Diagonalization performance: ScaLAPACK vs ELPA Figure 3. Diagonalization performance with ScaLAPACK (SL) and ELPA as a function of the number of MPI nodes (multiples of 24 CPU cores). At left, results are shown for the larger matrix with $13034^2$ elements; at right, for the smaller matrix with $5888^2$ elements.

These benchmarks demonstrate that ELPA is clearly faster than ScaLAPACK for diagonalizing a matrix in parallel. Depending on the number of processors used, ELPA outperforms ScaLAPACK by 60-80 % in the case of the larger matrix and by 50-70 % in the case of the smaller matrix. Using the optional QR decomposition feature of ELPA results in a further improvement, which interestingly becomes larger and larger as the number of processors grows. The diagonalization scalability saturates at 12 nodes for the larger system and at 4 nodes for the smaller system.

I also tested the effectiveness of limiting the total number of MPI processors for diagonalization with ScaLAPACK. The results are shown in the figure below. At least for the tested systems, the redistribution strategy seems to be ineffective and using all available cores is the preferable choice even with ScaLAPACK. More extensive testing on different platforms and other systems is however required before deciding whether the redistribution step can safely be removed from CP2K.

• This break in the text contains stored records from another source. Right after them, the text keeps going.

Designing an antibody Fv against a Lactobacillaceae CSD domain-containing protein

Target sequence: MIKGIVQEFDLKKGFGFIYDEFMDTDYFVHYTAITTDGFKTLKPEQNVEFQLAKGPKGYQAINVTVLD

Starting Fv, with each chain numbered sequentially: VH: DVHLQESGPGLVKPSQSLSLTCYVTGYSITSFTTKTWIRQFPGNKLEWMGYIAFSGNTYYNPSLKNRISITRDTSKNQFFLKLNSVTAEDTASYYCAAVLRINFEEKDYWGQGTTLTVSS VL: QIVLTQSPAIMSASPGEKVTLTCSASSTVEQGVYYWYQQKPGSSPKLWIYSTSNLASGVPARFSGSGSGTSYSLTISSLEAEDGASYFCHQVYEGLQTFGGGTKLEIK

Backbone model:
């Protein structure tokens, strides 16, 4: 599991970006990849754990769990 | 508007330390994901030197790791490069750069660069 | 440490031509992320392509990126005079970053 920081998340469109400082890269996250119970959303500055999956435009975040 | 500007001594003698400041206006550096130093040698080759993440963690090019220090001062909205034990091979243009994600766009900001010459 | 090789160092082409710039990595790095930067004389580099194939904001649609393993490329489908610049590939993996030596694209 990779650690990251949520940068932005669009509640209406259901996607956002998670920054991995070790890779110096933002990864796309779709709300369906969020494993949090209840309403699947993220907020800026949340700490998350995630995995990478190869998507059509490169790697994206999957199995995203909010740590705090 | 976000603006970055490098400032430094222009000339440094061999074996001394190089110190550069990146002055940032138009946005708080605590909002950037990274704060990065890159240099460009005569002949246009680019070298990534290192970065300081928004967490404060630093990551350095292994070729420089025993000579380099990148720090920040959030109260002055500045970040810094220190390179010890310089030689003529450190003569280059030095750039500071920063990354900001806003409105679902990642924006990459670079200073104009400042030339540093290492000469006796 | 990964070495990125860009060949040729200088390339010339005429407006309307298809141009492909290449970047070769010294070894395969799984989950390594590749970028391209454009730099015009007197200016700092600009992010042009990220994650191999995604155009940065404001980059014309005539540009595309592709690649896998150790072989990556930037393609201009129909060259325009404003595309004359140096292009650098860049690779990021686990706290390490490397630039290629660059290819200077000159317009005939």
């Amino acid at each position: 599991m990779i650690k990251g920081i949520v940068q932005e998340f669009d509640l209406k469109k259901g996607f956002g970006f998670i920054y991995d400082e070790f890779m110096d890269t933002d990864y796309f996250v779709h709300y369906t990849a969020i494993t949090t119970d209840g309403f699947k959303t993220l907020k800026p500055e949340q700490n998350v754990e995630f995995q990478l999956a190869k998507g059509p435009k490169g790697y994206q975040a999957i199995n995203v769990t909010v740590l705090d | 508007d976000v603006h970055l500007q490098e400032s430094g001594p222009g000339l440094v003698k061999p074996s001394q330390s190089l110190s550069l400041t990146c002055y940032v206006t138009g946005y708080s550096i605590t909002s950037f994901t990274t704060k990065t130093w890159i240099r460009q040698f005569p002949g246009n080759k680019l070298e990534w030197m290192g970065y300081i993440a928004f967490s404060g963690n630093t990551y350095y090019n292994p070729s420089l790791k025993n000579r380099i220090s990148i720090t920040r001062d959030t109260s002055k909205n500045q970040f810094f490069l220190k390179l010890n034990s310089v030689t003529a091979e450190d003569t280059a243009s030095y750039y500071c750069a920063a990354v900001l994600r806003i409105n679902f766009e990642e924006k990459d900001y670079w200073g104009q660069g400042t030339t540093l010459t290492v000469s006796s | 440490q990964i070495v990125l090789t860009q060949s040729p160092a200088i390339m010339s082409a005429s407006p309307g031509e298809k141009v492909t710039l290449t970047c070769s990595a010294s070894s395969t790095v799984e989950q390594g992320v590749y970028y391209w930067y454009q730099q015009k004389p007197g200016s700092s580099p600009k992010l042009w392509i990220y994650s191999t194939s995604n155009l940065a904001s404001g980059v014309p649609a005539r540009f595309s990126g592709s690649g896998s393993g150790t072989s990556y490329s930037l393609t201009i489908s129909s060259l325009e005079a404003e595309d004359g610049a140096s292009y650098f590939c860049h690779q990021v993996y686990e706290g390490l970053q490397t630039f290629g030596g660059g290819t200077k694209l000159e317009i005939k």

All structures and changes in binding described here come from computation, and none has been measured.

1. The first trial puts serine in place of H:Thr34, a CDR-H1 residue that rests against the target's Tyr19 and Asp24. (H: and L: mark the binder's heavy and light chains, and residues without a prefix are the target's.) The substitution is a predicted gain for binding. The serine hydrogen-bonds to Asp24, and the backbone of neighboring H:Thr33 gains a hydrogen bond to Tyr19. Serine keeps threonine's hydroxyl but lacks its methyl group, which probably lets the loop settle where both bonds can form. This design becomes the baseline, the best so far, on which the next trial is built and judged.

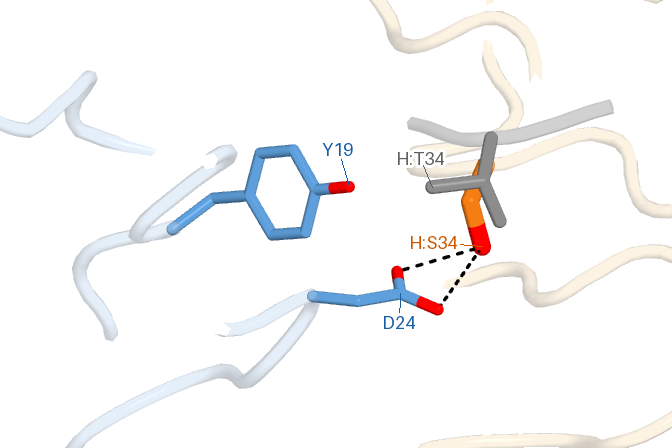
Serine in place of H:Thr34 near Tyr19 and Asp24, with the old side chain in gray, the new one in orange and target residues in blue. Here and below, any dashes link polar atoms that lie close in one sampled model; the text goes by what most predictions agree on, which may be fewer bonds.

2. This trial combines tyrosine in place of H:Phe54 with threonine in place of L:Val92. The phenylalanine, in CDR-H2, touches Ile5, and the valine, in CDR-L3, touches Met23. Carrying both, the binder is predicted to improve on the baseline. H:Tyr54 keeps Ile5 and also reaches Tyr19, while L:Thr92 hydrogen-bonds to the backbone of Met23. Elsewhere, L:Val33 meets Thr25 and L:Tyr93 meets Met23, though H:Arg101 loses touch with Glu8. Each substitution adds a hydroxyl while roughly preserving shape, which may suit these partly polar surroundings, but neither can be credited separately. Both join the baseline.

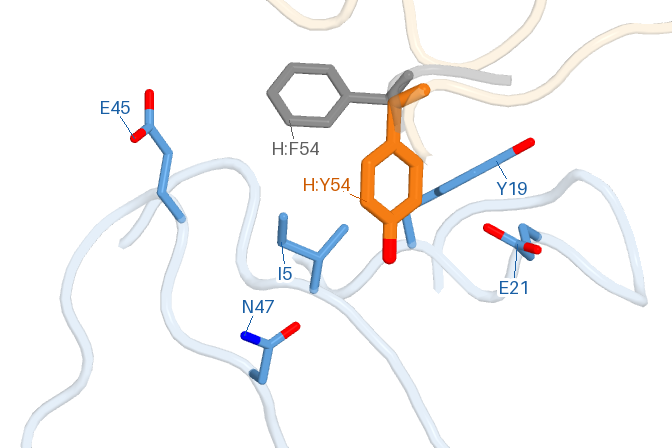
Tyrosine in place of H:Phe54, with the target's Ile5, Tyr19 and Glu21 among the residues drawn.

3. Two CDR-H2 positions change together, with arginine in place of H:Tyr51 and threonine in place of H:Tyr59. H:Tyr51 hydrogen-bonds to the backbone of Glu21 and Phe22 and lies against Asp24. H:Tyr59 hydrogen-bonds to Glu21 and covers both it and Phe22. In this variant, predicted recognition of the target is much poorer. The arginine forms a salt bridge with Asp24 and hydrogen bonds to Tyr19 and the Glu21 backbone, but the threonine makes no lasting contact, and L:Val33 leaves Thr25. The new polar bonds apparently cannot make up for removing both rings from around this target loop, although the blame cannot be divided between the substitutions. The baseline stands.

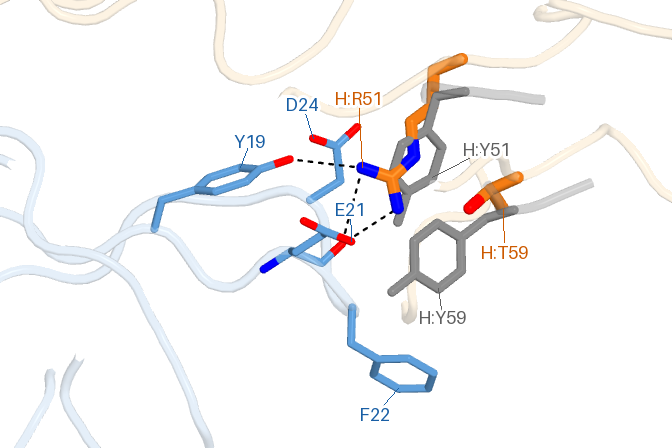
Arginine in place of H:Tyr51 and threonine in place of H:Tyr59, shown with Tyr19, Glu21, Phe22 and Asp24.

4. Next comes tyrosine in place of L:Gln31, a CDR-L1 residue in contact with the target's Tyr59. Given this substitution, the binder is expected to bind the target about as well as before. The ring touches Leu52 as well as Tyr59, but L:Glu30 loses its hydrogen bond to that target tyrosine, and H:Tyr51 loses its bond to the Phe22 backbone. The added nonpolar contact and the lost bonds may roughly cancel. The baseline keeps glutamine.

ScaLAPACK: effect of redistribution strategy Figure 4. Total simulation runtime as a function of the number of MPI nodes (multiples of 24 CPU cores) with ScaLAPACK. The data marked in red was obtained by limiting the total number of processors used for diagonalization using the heuristic discussed above. At left, results are shown for the larger matrix with $13034^2$ elements (220 core limit); at right, for the smaller matrix with $5888^2$ elements (100 core limit).

Conclusions

In this post, I discussed algorithms for diagonalizing dense matrices in the context of MPI parallelized, distributed memory applications. I showed that the algorithm implemented in the ELPA library clearly outperforms the ScaLAPACK equivalent by at least 50 %. Because the diagonalization routine interface in ELPA is very similar to ScaLAPACK, introducing ELPA as an optional replacement for ScaLAPACK in diagonalization intensive MPI applications should be relatively straightforward to implement and could lead to significant savings in computational time.